- Directed by: Masato Harada
- Written by: Will Aitken Masato Harada
- Based on: The Amateurs by David Halberstam
- Produced by: Claude Gagnon Yuri Yoshimura-Gagnon
- Starring: Colin Ferguson Leslie Hope Peter Murnik James Hyndman
- Cinematography: Sylvain Brault
- Edited by: Jean-Guy Montpetit
- Music by: Masahiro Kawasaki
- Release date: September 7, 1996;
- Running time: 116 minutes
- Countries: Canada Japan
- Language: English

= Rowing Through =

Rowing Through is a Canadian-Japanese co-produced drama film, directed by Masato Harada and released in 1996. Based on David Halberstam's book The Amateurs, the film centres on American sculler Tiff Wood as he tries to qualify for the 1984 Summer Olympics.

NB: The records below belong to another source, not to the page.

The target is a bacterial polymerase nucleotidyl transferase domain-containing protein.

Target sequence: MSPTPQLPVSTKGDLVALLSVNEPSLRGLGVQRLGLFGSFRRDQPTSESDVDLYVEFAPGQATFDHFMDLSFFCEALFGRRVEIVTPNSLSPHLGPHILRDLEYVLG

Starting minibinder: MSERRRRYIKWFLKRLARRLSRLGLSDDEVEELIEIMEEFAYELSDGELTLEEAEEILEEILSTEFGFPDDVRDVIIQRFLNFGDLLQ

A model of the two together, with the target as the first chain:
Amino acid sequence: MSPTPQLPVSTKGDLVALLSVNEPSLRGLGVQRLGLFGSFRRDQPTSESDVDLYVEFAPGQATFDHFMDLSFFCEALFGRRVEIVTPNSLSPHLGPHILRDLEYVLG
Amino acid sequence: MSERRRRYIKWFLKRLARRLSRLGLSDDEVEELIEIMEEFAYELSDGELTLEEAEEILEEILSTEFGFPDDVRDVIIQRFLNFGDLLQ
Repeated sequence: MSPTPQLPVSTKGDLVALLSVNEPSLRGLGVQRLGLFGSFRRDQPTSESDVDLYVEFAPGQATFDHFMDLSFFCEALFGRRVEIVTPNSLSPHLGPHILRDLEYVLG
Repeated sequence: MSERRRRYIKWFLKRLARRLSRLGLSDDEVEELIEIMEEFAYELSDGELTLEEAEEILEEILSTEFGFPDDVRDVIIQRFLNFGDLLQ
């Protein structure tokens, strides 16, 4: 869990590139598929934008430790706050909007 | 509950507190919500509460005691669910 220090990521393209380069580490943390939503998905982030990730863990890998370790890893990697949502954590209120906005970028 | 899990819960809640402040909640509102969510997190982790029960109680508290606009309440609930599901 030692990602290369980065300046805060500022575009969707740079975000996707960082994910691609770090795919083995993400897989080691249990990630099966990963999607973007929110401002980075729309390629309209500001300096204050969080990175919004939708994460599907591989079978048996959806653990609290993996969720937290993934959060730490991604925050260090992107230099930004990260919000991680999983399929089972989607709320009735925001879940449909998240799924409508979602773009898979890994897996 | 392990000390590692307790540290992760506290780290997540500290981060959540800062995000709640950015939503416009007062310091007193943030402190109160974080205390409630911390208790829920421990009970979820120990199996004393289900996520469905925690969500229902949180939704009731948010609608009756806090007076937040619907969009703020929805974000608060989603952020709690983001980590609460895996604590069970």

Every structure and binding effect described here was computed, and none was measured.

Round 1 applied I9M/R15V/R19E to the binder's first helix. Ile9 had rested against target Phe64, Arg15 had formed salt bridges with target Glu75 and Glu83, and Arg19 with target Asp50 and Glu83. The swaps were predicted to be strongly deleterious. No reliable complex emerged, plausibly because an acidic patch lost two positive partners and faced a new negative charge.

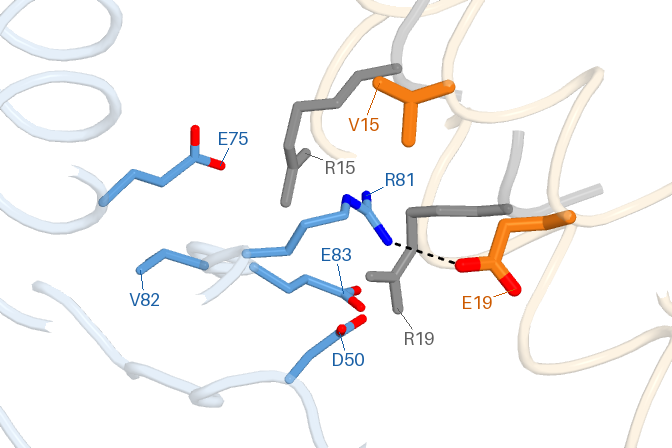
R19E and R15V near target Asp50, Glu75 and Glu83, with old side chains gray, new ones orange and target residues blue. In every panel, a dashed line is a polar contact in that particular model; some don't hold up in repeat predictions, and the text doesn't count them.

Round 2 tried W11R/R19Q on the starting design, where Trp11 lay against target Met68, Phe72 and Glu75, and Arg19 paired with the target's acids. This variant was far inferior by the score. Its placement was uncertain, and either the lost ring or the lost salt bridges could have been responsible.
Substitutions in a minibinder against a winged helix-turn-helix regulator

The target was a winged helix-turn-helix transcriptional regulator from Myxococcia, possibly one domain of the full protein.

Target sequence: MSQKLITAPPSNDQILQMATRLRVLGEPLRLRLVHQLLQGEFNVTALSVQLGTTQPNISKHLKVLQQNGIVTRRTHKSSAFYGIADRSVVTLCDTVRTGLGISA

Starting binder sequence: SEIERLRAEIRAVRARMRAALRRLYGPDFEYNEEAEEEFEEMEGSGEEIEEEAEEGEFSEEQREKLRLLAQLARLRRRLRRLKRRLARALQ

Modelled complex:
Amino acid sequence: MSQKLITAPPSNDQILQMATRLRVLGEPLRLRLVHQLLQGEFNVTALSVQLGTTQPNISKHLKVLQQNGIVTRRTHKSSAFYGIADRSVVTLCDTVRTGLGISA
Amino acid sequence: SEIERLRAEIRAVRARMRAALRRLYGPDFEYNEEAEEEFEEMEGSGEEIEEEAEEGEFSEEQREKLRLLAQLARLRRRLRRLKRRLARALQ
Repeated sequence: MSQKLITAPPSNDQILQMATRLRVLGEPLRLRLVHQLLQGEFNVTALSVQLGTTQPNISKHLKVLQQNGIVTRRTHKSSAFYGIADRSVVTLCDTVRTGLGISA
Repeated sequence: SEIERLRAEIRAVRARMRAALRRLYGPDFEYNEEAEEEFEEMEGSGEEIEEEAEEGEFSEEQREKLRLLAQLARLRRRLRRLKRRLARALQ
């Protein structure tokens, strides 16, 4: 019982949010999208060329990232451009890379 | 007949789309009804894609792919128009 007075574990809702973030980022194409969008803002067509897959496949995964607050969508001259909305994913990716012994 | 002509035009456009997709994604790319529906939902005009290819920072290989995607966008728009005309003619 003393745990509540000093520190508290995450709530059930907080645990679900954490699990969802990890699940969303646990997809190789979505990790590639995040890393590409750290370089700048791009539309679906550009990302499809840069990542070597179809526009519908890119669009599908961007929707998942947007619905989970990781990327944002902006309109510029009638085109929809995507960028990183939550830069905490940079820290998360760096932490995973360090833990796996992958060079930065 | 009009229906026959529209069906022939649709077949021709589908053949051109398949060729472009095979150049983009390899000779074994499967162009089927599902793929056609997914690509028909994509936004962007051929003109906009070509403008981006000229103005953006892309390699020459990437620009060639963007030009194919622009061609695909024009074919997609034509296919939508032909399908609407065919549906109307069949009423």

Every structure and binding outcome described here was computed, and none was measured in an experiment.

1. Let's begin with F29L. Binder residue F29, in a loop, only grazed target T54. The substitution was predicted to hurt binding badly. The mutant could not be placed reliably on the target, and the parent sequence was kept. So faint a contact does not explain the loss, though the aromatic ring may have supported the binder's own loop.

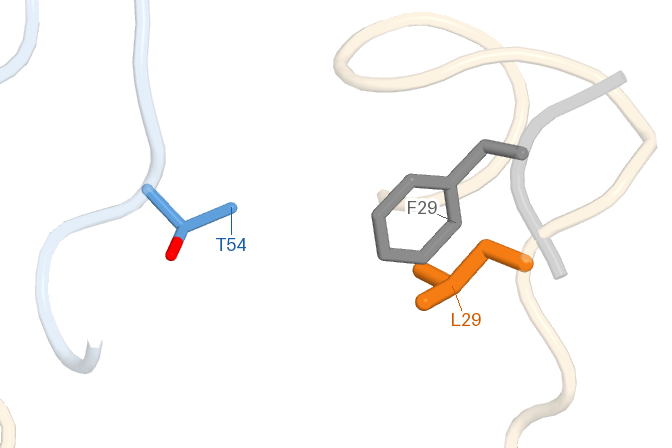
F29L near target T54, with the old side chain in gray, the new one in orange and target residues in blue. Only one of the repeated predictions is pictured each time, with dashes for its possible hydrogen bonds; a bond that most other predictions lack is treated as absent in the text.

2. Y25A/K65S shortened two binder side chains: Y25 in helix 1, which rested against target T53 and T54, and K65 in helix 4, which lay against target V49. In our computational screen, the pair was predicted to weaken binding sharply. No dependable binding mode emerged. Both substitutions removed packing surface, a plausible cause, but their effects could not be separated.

The film stars Colin Ferguson as Wood, Leslie Hope as Kate Bordeleau, Peter Murnik as John Biglow and James Hyndman as Polar Bear Nelson, as well as Helen Shaver, Kenneth Welsh, Christopher Heyerdahl, Kris Holden-Ried and Ellen David.

The film received two Genie Award nominations at the 17th Genie Awards in 1996, for Best Supporting Actor (Hyndman) and Best Cinematography (Sylvain Brault).

==Cast==
- Colin Ferguson as Tiff Wood
- Leslie Hope as Kate Bordeleau
  - Lisa Kalaschnick as Young Kate Bordeleau
- Peter Murnik as John Biglow
- James Hyndman as "Polar Bear" Nelson
- Michiko Hada as Taki
- Chris Jacobs as Joe Bouscaren (credited as Christopher Jacobs)
- Helen Shaver as "Slim"
- Kenneth Welsh as Harry Parker
- Claude Genest as Al Shealy
- Andrew Tarbet as Greg Stone
- Christopher Heyerdahl as Paul Enquist
- Kris Holden-Ried as Kurt Cruise (credited as Kristen Holden-Ried)
- Rita Gam as Iris Biglow
- Ellen David as Alexandra
- Richard Jutras as Adam
- Derek Johnston as Danny
- Jeremy Hill as Stan
- Daniel Skorzewski as Gammet
- Nick Baillie as Polar Bear's Partner
- Andrew Tees as Paul's Partner

==Home media==
The film was released on DVD on June 19, 2001 by Vanguard Cinema.